Vaya por delante que aún no se ha podido oír en la barra de un bar ni en una sobremesa a nadie discutiendo sobre la conveniencia de que Barcelona disponga de una sede del Hermitage de San Petersburgo. O sea, que no parece un tema muy popular por más tinta que hayan gastado los diarios ni recursos públicos el Ayuntamiento de Barcelona en torno al asunto.
La ciudad tardó nada menos que siete años en pronunciarse sobre la iniciativa privada que trata de instalar en el puerto una sucursal del prestigioso museo ruso. Y lo hizo con cuatro sesudos informes que desde distintas perspectivas –movilidad, urbanismo, cultura y rentabilidad-- coincidían en una sonora negativa. Eran argumentos para que la alcaldía pudiera justificar otro no a una propuesta ajena. Barcelona no necesita el Hermitage y mucho menos una franquicia, sería la idea fuerza.

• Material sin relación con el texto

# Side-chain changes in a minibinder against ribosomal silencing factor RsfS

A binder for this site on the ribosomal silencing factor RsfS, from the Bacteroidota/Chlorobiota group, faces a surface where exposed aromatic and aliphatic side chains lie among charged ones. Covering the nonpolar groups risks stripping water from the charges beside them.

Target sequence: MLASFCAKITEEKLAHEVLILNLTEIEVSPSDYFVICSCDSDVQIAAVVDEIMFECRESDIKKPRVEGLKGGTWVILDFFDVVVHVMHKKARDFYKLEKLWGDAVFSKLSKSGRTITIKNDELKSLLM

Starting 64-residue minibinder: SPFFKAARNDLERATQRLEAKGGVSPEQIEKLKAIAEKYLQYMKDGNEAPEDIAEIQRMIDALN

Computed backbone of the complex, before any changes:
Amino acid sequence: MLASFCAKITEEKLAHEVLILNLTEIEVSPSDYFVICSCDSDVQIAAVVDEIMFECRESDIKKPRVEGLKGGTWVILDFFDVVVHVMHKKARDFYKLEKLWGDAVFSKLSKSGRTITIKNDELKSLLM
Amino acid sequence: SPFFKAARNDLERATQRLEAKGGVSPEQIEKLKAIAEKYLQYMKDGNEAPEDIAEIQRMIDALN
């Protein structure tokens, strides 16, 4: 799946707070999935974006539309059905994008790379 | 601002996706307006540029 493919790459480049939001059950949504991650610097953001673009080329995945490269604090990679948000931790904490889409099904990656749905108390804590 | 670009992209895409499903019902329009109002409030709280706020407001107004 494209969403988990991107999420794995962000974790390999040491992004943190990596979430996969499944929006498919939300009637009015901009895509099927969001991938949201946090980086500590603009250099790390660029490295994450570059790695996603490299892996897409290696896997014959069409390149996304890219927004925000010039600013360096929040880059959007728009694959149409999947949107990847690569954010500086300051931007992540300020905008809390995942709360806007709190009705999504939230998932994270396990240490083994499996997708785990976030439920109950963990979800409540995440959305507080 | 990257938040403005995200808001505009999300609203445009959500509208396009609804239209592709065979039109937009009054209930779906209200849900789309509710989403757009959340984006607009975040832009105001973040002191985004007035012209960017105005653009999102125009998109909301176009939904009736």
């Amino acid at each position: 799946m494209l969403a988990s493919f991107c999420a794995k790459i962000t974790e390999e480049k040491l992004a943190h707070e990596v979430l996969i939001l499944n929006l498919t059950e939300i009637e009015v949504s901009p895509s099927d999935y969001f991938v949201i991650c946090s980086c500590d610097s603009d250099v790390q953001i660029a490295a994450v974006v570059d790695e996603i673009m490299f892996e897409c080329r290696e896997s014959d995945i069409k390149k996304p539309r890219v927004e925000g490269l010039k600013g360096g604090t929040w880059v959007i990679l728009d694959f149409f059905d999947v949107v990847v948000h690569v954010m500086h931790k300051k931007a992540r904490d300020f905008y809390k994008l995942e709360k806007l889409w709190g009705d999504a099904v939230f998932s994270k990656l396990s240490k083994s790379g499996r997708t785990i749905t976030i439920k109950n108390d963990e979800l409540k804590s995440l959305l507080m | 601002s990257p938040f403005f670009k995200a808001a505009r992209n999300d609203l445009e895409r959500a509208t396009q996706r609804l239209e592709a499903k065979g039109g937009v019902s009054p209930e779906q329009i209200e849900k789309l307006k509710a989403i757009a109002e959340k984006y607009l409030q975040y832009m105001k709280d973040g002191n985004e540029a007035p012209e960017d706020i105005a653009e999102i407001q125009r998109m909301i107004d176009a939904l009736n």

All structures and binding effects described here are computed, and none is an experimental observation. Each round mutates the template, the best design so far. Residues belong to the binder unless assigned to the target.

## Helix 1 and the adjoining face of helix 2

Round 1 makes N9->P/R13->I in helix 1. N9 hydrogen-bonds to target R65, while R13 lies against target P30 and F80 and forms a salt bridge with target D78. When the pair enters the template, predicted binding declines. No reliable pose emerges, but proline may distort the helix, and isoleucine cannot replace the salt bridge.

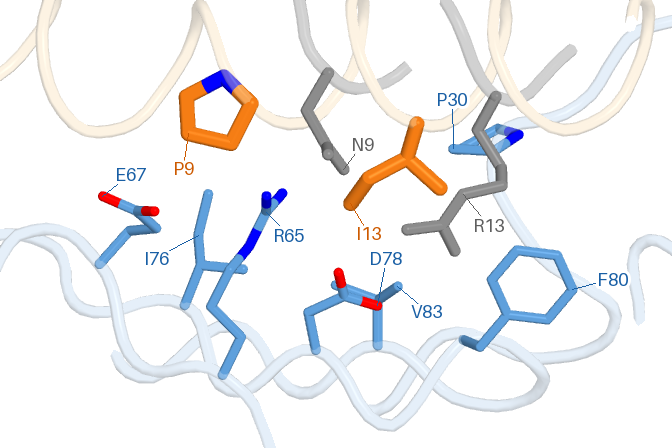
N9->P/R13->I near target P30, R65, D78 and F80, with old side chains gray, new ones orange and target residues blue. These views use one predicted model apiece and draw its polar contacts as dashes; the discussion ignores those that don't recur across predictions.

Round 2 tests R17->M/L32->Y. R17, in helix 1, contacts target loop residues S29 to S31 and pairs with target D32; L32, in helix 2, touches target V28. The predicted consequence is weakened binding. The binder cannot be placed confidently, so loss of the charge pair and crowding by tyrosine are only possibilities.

Los cuatro dossiers compartían un fuerte componente ideológico de oposición a la iniciativa privada, coincidente con los postulados del partido que gobierna el consistorio, Barcelona en Comú. En resumen, la actividad cultural debe ser abordada desde una pureza elitista ajena a todo interés crematístico y, además, ha de conectar con la identidad de la capital catalana.
Joan Subirats, teniente de alcalde en la época de los informes, resumía en un artículo reciente en El País la filosofía con que los comunes enfocan la cultura, una actividad que cobra todo su sentido si emana de forma natural de la propia ciudad. Málaga está construyendo un monstruo museístico ajeno a su verdadera esencia, venía a decir, aunque lo ponía en boca de un periodista andaluz. Por extensión, Bilbao nunca debió albergar la franquicia Guggenheim porque los espacios culturales vizcaínos han de tener su raíz en el hierro y quizá la pesca de altura; y tampoco Madrid debería salirse del san Isidro, el ferrocarril o Pérez Galdós. No sé qué opinará sobre los fondos egipcios del British Museum de Londres, el Neues berlinés o el Louvre de París, pero es fácil imaginarlo.
Es verdad que un espacio Hermitage en la bocana, donde quieren asentarlo sus promotores, el puerto de Barcelona, el Liceu y no sé cuánta gente más, tiene muchos inconvenientes, sobre todo de movilidad y saturación; pero no parecen insalvables. Los muros verdaderamente infranqueables son ideológicos, respetables por otra parte, pero que desprecian un aspecto vital del proyecto: su contribución a la mejora del perfil del visitante de la ciudad para promover un turismo de más calidad y sostenible.
Los propietarios de la franquicia del Hermitage aspiran a conseguir unas 800.000 visitas el primer año y 1,5 millones a medio plazo; o sea, el 50% más que el registro del Museo Picasso en 2019 y el 62% menos que el monumento de la Sagrada Família. Un objetivo que muchos de sus detractores ponen en tela de juicio, pero que incluso creyéndonoslo tampoco plantea cifras desorbitadas.
Ayer empezó en Barcelona el Future of Turisme World Summit. Entre las inquietudes de los ponentes, preocupados por la sostenibilidad de la industria, no apareció la creación de museos, ni siquiera cuando son filiales y tratan de obtener beneficios. En las sesiones de hoy está previsto analizar la cultura como experiencia turística. Veremos si el Ayuntamiento de Barcelona explica qué condiciones objetivas debe reunir una iniciativa para obtener el aprobado de los examinadores locales. La seguridad jurídica es una de las bases de la democracia.